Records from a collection
----

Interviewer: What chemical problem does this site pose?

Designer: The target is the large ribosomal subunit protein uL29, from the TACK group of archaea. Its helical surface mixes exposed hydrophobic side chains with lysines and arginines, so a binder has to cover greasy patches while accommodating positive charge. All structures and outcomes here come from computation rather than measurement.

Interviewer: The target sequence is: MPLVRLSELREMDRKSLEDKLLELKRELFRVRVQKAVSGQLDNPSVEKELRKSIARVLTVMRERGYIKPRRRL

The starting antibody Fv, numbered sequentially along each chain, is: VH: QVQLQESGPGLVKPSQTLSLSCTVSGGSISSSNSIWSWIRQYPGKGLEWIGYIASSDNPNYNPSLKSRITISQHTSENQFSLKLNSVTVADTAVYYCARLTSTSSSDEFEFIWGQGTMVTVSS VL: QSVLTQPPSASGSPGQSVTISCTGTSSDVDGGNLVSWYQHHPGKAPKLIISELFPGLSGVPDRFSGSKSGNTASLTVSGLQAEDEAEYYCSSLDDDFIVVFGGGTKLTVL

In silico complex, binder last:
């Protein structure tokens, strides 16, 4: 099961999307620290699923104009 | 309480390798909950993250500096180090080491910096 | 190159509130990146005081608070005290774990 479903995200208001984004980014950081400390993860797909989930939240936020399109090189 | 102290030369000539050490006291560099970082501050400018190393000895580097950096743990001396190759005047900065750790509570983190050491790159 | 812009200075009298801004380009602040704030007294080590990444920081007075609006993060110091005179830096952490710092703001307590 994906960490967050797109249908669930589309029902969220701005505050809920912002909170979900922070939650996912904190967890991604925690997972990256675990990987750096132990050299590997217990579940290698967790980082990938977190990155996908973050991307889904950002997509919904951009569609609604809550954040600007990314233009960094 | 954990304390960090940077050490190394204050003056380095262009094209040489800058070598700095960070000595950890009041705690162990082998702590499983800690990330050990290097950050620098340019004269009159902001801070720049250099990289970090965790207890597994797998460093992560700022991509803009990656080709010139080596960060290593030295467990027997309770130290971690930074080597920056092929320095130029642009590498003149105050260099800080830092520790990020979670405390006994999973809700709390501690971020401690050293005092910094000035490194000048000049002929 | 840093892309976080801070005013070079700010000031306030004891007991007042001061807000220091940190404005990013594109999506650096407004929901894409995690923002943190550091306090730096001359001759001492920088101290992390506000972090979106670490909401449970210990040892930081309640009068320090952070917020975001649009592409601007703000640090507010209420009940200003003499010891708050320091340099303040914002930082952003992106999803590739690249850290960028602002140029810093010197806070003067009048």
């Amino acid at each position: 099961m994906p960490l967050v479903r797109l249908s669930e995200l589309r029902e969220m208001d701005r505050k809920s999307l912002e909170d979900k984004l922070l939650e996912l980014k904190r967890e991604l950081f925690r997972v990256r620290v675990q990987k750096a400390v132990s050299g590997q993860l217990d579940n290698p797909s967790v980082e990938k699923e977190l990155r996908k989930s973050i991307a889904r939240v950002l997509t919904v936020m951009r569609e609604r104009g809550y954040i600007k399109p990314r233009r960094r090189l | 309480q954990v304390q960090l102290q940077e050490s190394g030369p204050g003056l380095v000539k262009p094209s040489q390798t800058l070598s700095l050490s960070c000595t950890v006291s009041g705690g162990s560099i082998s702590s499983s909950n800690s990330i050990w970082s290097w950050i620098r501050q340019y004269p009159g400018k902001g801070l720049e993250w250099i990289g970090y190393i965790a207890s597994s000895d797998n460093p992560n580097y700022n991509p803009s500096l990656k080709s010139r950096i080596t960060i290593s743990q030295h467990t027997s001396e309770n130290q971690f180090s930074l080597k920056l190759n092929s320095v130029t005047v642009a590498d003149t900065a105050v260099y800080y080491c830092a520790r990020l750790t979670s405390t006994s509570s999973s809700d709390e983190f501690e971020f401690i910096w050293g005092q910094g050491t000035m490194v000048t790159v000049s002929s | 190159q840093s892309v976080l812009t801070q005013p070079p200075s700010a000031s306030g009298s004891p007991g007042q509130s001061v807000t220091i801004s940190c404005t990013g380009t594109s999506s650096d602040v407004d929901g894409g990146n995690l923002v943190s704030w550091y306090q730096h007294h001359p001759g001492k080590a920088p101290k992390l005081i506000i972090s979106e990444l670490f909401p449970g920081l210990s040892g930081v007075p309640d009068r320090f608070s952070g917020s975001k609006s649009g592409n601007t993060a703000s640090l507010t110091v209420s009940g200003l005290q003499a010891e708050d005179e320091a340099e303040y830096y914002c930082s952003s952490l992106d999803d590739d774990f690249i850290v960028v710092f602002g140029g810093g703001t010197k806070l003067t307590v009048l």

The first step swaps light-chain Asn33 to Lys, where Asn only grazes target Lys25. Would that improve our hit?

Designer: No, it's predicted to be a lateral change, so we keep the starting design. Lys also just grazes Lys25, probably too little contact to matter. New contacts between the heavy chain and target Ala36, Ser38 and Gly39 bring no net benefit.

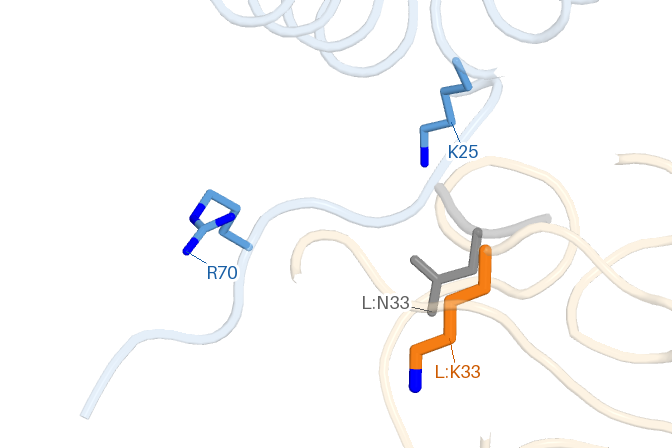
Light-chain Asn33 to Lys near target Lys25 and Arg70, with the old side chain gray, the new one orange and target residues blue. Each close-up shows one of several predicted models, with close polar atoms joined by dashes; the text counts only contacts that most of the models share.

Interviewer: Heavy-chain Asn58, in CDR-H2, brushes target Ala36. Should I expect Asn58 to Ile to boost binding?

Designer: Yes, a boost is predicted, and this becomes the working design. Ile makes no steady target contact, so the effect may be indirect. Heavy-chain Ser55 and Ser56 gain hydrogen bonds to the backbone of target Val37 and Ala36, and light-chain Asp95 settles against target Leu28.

----

### Assignment
A faithful copy of the data above is wanted, with every image left out.

### Result below
Interviewer: What chemical problem does this site pose?

Designer: The target is the large ribosomal subunit protein uL29, from the TACK group of archaea. Its helical surface mixes exposed hydrophobic side chains with lysines and arginines, so a binder has to cover greasy patches while accommodating positive charge. All structures and outcomes here come from computation rather than measurement.

Interviewer: The target sequence is: MPLVRLSELREMDRKSLEDKLLELKRELFRVRVQKAVSGQLDNPSVEKELRKSIARVLTVMRERGYIKPRRRL

The starting antibody Fv, numbered sequentially along each chain, is: VH: QVQLQESGPGLVKPSQTLSLSCTVSGGSISSSNSIWSWIRQYPGKGLEWIGYIASSDNPNYNPSLKSRITISQHTSENQFSLKLNSVTVADTAVYYCARLTSTSSSDEFEFIWGQGTMVTVSS VL: QSVLTQPPSASGSPGQSVTISCTGTSSDVDGGNLVSWYQHHPGKAPKLIISELFPGLSGVPDRFSGSKSGNTASLTVSGLQAEDEAEYYCSSLDDDFIVVFGGGTKLTVL

In silico complex, binder last:
């Protein structure tokens, strides 16, 4: 099961999307620290699923104009 | 309480390798909950993250500096180090080491910096 | 190159509130990146005081608070005290774990 479903995200208001984004980014950081400390993860797909989930939240936020399109090189 | 102290030369000539050490006291560099970082501050400018190393000895580097950096743990001396190759005047900065750790509570983190050491790159 | 812009200075009298801004380009602040704030007294080590990444920081007075609006993060110091005179830096952490710092703001307590 994906960490967050797109249908669930589309029902969220701005505050809920912002909170979900922070939650996912904190967890991604925690997972990256675990990987750096132990050299590997217990579940290698967790980082990938977190990155996908973050991307889904950002997509919904951009569609609604809550954040600007990314233009960094 | 954990304390960090940077050490190394204050003056380095262009094209040489800058070598700095960070000595950890009041705690162990082998702590499983800690990330050990290097950050620098340019004269009159902001801070720049250099990289970090965790207890597994797998460093992560700022991509803009990656080709010139080596960060290593030295467990027997309770130290971690930074080597920056092929320095130029642009590498003149105050260099800080830092520790990020979670405390006994999973809700709390501690971020401690050293005092910094000035490194000048000049002929 | 840093892309976080801070005013070079700010000031306030004891007991007042001061807000220091940190404005990013594109999506650096407004929901894409995690923002943190550091306090730096001359001759001492920088101290992390506000972090979106670490909401449970210990040892930081309640009068320090952070917020975001649009592409601007703000640090507010209420009940200003003499010891708050320091340099303040914002930082952003992106999803590739690249850290960028602002140029810093010197806070003067009048």
């Amino acid at each position: 099961m994906p960490l967050v479903r797109l249908s669930e995200l589309r029902e969220m208001d701005r505050k809920s999307l912002e909170d979900k984004l922070l939650e996912l980014k904190r967890e991604l950081f925690r997972v990256r620290v675990q990987k750096a400390v132990s050299g590997q993860l217990d579940n290698p797909s967790v980082e990938k699923e977190l990155r996908k989930s973050i991307a889904r939240v950002l997509t919904v936020m951009r569609e609604r104009g809550y954040i600007k399109p990314r233009r960094r090189l | 309480q954990v304390q960090l102290q940077e050490s190394g030369p204050g003056l380095v000539k262009p094209s040489q390798t800058l070598s700095l050490s960070c000595t950890v006291s009041g705690g162990s560099i082998s702590s499983s909950n800690s990330i050990w970082s290097w950050i620098r501050q340019y004269p009159g400018k902001g801070l720049e993250w250099i990289g970090y190393i965790a207890s597994s000895d797998n460093p992560n580097y700022n991509p803009s500096l990656k080709s010139r950096i080596t960060i290593s743990q030295h467990t027997s001396e309770n130290q971690f180090s930074l080597k920056l190759n092929s320095v130029t005047v642009a590498d003149t900065a105050v260099y800080y080491c830092a520790r990020l750790t979670s405390t006994s509570s999973s809700d709390e983190f501690e971020f401690i910096w050293g005092q910094g050491t000035m490194v000048t790159v000049s002929s | 190159q840093s892309v976080l812009t801070q005013p070079p200075s700010a000031s306030g009298s004891p007991g007042q509130s001061v807000t220091i801004s940190c404005t990013g380009t594109s999506s650096d602040v407004d929901g894409g990146n995690l923002v943190s704030w550091y306090q730096h007294h001359p001759g001492k080590a920088p101290k992390l005081i506000i972090s979106e990444l670490f909401p449970g920081l210990s040892g930081v007075p309640d009068r320090f608070s952070g917020s975001k609006s649009g592409n601007t993060a703000s640090l507010t110091v209420s009940g200003l005290q003499a010891e708050d005179e320091a340099e303040y830096y914002c930082s952003s952490l992106d999803d590739d774990f690249i850290v960028v710092f602002g140029g810093g703001t010197k806070l003067t307590v009048l």

The first step swaps light-chain Asn33 to Lys, where Asn only grazes target Lys25. Would that improve our hit?

Designer: No, it's predicted to be a lateral change, so we keep the starting design. Lys also just grazes Lys25, probably too little contact to matter. New contacts between the heavy chain and target Ala36, Ser38 and Gly39 bring no net benefit.

Light-chain Asn33 to Lys near target Lys25 and Arg70, with the old side chain gray, the new one orange and target residues blue. Each close-up shows one of several predicted models, with close polar atoms joined by dashes; the text counts only contacts that most of the models share.

Interviewer: Heavy-chain Asn58, in CDR-H2, brushes target Ala36. Should I expect Asn58 to Ile to boost binding?

Designer: Yes, a boost is predicted, and this becomes the working design. Ile makes no steady target contact, so the effect may be indirect. Heavy-chain Ser55 and Ser56 gain hydrogen bonds to the backbone of target Val37 and Ala36, and light-chain Asp95 settles against target Leu28.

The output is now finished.